Records supplied section start
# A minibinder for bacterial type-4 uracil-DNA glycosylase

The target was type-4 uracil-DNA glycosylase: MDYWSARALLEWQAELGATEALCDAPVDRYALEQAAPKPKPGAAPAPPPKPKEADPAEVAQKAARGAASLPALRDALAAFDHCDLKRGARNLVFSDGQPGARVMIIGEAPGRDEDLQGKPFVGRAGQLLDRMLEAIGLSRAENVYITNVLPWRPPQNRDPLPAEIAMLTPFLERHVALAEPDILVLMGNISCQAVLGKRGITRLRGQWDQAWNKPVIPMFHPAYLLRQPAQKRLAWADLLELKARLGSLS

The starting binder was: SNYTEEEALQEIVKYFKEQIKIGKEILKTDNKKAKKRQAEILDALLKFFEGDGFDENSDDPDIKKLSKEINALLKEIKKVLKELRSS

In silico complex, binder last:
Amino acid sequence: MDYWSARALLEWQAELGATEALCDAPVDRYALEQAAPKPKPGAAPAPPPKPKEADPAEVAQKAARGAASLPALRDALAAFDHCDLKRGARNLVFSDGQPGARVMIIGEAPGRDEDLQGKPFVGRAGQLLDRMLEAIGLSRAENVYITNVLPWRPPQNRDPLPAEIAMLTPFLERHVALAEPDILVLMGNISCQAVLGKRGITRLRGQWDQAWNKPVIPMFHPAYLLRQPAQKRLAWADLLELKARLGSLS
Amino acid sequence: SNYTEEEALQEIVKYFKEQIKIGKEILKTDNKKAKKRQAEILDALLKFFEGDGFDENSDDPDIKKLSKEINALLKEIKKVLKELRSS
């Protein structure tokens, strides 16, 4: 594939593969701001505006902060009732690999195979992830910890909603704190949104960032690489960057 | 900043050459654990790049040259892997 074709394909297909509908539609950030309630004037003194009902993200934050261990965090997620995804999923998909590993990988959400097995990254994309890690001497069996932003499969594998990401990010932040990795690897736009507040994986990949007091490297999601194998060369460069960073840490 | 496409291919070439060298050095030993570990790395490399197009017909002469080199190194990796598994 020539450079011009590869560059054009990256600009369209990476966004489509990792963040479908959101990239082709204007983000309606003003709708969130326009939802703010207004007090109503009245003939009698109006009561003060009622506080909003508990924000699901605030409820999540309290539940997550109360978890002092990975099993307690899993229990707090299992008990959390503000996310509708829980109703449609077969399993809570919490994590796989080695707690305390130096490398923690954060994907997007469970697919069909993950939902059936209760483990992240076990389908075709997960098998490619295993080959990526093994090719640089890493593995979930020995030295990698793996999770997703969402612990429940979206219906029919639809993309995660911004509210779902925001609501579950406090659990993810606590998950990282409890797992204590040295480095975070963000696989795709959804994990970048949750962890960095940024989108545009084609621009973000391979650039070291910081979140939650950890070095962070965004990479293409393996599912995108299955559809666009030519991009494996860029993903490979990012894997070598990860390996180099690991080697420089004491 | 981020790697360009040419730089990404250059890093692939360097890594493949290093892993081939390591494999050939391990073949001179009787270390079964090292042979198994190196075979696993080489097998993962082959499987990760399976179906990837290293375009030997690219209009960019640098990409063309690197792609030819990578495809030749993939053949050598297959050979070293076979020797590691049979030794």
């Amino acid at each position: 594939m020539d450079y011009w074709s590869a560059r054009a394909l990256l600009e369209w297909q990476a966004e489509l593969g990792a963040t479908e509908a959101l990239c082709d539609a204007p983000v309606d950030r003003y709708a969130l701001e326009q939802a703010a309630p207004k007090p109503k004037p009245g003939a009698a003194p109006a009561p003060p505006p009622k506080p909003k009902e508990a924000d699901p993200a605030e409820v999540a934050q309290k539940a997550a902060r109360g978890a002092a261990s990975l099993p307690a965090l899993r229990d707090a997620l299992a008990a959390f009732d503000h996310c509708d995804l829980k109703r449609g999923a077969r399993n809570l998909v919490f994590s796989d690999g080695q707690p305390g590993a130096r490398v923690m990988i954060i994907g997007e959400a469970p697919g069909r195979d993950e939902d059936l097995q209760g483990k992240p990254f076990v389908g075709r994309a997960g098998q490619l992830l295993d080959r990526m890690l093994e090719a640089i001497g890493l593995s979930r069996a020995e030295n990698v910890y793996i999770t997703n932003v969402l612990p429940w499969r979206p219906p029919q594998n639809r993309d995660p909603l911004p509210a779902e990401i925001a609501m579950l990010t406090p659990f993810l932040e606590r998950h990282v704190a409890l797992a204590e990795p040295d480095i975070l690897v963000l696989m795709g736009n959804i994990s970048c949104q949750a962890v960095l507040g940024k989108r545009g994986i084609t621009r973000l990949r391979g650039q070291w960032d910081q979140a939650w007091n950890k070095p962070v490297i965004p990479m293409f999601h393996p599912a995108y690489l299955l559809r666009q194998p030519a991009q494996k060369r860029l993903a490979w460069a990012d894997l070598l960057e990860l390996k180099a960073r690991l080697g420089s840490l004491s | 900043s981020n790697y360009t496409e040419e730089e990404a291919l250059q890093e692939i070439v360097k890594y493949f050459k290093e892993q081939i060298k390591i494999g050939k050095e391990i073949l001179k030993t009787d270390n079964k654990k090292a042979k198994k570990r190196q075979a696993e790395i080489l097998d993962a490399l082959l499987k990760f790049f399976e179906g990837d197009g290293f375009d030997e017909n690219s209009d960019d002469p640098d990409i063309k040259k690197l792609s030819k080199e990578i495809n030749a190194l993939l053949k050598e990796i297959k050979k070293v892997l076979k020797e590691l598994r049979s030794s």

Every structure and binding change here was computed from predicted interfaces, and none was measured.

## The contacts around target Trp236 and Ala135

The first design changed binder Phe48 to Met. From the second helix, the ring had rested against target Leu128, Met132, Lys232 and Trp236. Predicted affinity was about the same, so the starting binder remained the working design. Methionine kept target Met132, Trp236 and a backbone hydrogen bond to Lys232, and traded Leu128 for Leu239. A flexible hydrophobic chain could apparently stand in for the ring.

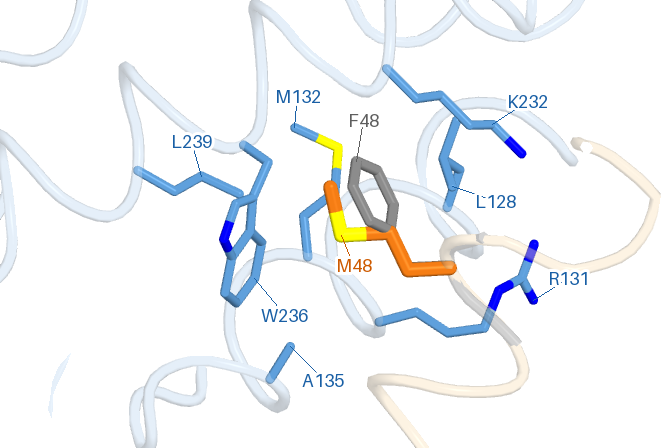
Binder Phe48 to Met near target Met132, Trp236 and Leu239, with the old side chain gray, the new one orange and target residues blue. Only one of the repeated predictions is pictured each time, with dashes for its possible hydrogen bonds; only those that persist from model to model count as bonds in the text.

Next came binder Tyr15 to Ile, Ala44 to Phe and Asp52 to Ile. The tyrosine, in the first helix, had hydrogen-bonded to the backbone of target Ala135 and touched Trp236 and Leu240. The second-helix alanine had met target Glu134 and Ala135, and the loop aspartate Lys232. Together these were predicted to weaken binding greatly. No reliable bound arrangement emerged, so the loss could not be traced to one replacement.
Records supplied section end
→ What is being asked:
Apart from the pictures, write every entry out again exactly.

→ Exercise result:
# A minibinder for bacterial type-4 uracil-DNA glycosylase

The target was type-4 uracil-DNA glycosylase: MDYWSARALLEWQAELGATEALCDAPVDRYALEQAAPKPKPGAAPAPPPKPKEADPAEVAQKAARGAASLPALRDALAAFDHCDLKRGARNLVFSDGQPGARVMIIGEAPGRDEDLQGKPFVGRAGQLLDRMLEAIGLSRAENVYITNVLPWRPPQNRDPLPAEIAMLTPFLERHVALAEPDILVLMGNISCQAVLGKRGITRLRGQWDQAWNKPVIPMFHPAYLLRQPAQKRLAWADLLELKARLGSLS

The starting binder was: SNYTEEEALQEIVKYFKEQIKIGKEILKTDNKKAKKRQAEILDALLKFFEGDGFDENSDDPDIKKLSKEINALLKEIKKVLKELRSS

In silico complex, binder last:
Amino acid sequence: MDYWSARALLEWQAELGATEALCDAPVDRYALEQAAPKPKPGAAPAPPPKPKEADPAEVAQKAARGAASLPALRDALAAFDHCDLKRGARNLVFSDGQPGARVMIIGEAPGRDEDLQGKPFVGRAGQLLDRMLEAIGLSRAENVYITNVLPWRPPQNRDPLPAEIAMLTPFLERHVALAEPDILVLMGNISCQAVLGKRGITRLRGQWDQAWNKPVIPMFHPAYLLRQPAQKRLAWADLLELKARLGSLS
Amino acid sequence: SNYTEEEALQEIVKYFKEQIKIGKEILKTDNKKAKKRQAEILDALLKFFEGDGFDENSDDPDIKKLSKEINALLKEIKKVLKELRSS
């Protein structure tokens, strides 16, 4: 594939593969701001505006902060009732690999195979992830910890909603704190949104960032690489960057 | 900043050459654990790049040259892997 074709394909297909509908539609950030309630004037003194009902993200934050261990965090997620995804999923998909590993990988959400097995990254994309890690001497069996932003499969594998990401990010932040990795690897736009507040994986990949007091490297999601194998060369460069960073840490 | 496409291919070439060298050095030993570990790395490399197009017909002469080199190194990796598994 020539450079011009590869560059054009990256600009369209990476966004489509990792963040479908959101990239082709204007983000309606003003709708969130326009939802703010207004007090109503009245003939009698109006009561003060009622506080909003508990924000699901605030409820999540309290539940997550109360978890002092990975099993307690899993229990707090299992008990959390503000996310509708829980109703449609077969399993809570919490994590796989080695707690305390130096490398923690954060994907997007469970697919069909993950939902059936209760483990992240076990389908075709997960098998490619295993080959990526093994090719640089890493593995979930020995030295990698793996999770997703969402612990429940979206219906029919639809993309995660911004509210779902925001609501579950406090659990993810606590998950990282409890797992204590040295480095975070963000696989795709959804994990970048949750962890960095940024989108545009084609621009973000391979650039070291910081979140939650950890070095962070965004990479293409393996599912995108299955559809666009030519991009494996860029993903490979990012894997070598990860390996180099690991080697420089004491 | 981020790697360009040419730089990404250059890093692939360097890594493949290093892993081939390591494999050939391990073949001179009787270390079964090292042979198994190196075979696993080489097998993962082959499987990760399976179906990837290293375009030997690219209009960019640098990409063309690197792609030819990578495809030749993939053949050598297959050979070293076979020797590691049979030794």
């Amino acid at each position: 594939m020539d450079y011009w074709s590869a560059r054009a394909l990256l600009e369209w297909q990476a966004e489509l593969g990792a963040t479908e509908a959101l990239c082709d539609a204007p983000v309606d950030r003003y709708a969130l701001e326009q939802a703010a309630p207004k007090p109503k004037p009245g003939a009698a003194p109006a009561p003060p505006p009622k506080p909003k009902e508990a924000d699901p993200a605030e409820v999540a934050q309290k539940a997550a902060r109360g978890a002092a261990s990975l099993p307690a965090l899993r229990d707090a997620l299992a008990a959390f009732d503000h996310c509708d995804l829980k109703r449609g999923a077969r399993n809570l998909v919490f994590s796989d690999g080695q707690p305390g590993a130096r490398v923690m990988i954060i994907g997007e959400a469970p697919g069909r195979d993950e939902d059936l097995q209760g483990k992240p990254f076990v389908g075709r994309a997960g098998q490619l992830l295993d080959r990526m890690l093994e090719a640089i001497g890493l593995s979930r069996a020995e030295n990698v910890y793996i999770t997703n932003v969402l612990p429940w499969r979206p219906p029919q594998n639809r993309d995660p909603l911004p509210a779902e990401i925001a609501m579950l990010t406090p659990f993810l932040e606590r998950h990282v704190a409890l797992a204590e990795p040295d480095i975070l690897v963000l696989m795709g736009n959804i994990s970048c949104q949750a962890v960095l507040g940024k989108r545009g994986i084609t621009r973000l990949r391979g650039q070291w960032d910081q979140a939650w007091n950890k070095p962070v490297i965004p990479m293409f999601h393996p599912a995108y690489l299955l559809r666009q194998p030519a991009q494996k060369r860029l993903a490979w460069a990012d894997l070598l960057e990860l390996k180099a960073r690991l080697g420089s840490l004491s | 900043s981020n790697y360009t496409e040419e730089e990404a291919l250059q890093e692939i070439v360097k890594y493949f050459k290093e892993q081939i060298k390591i494999g050939k050095e391990i073949l001179k030993t009787d270390n079964k654990k090292a042979k198994k570990r190196q075979a696993e790395i080489l097998d993962a490399l082959l499987k990760f790049f399976e179906g990837d197009g290293f375009d030997e017909n690219s209009d960019d002469p640098d990409i063309k040259k690197l792609s030819k080199e990578i495809n030749a190194l993939l053949k050598e990796i297959k050979k070293v892997l076979k020797e590691l598994r049979s030794s």

Every structure and binding change here was computed from predicted interfaces, and none was measured.

## The contacts around target Trp236 and Ala135

The first design changed binder Phe48 to Met. From the second helix, the ring had rested against target Leu128, Met132, Lys232 and Trp236. Predicted affinity was about the same, so the starting binder remained the working design. Methionine kept target Met132, Trp236 and a backbone hydrogen bond to Lys232, and traded Leu128 for Leu239. A flexible hydrophobic chain could apparently stand in for the ring.

Binder Phe48 to Met near target Met132, Trp236 and Leu239, with the old side chain gray, the new one orange and target residues blue. Only one of the repeated predictions is pictured each time, with dashes for its possible hydrogen bonds; only those that persist from model to model count as bonds in the text.

Next came binder Tyr15 to Ile, Ala44 to Phe and Asp52 to Ile. The tyrosine, in the first helix, had hydrogen-bonded to the backbone of target Ala135 and touched Trp236 and Leu240. The second-helix alanine had met target Glu134 and Ala135, and the loop aspartate Lys232. Together these were predicted to weaken binding greatly. No reliable bound arrangement emerged, so the loss could not be traced to one replacement.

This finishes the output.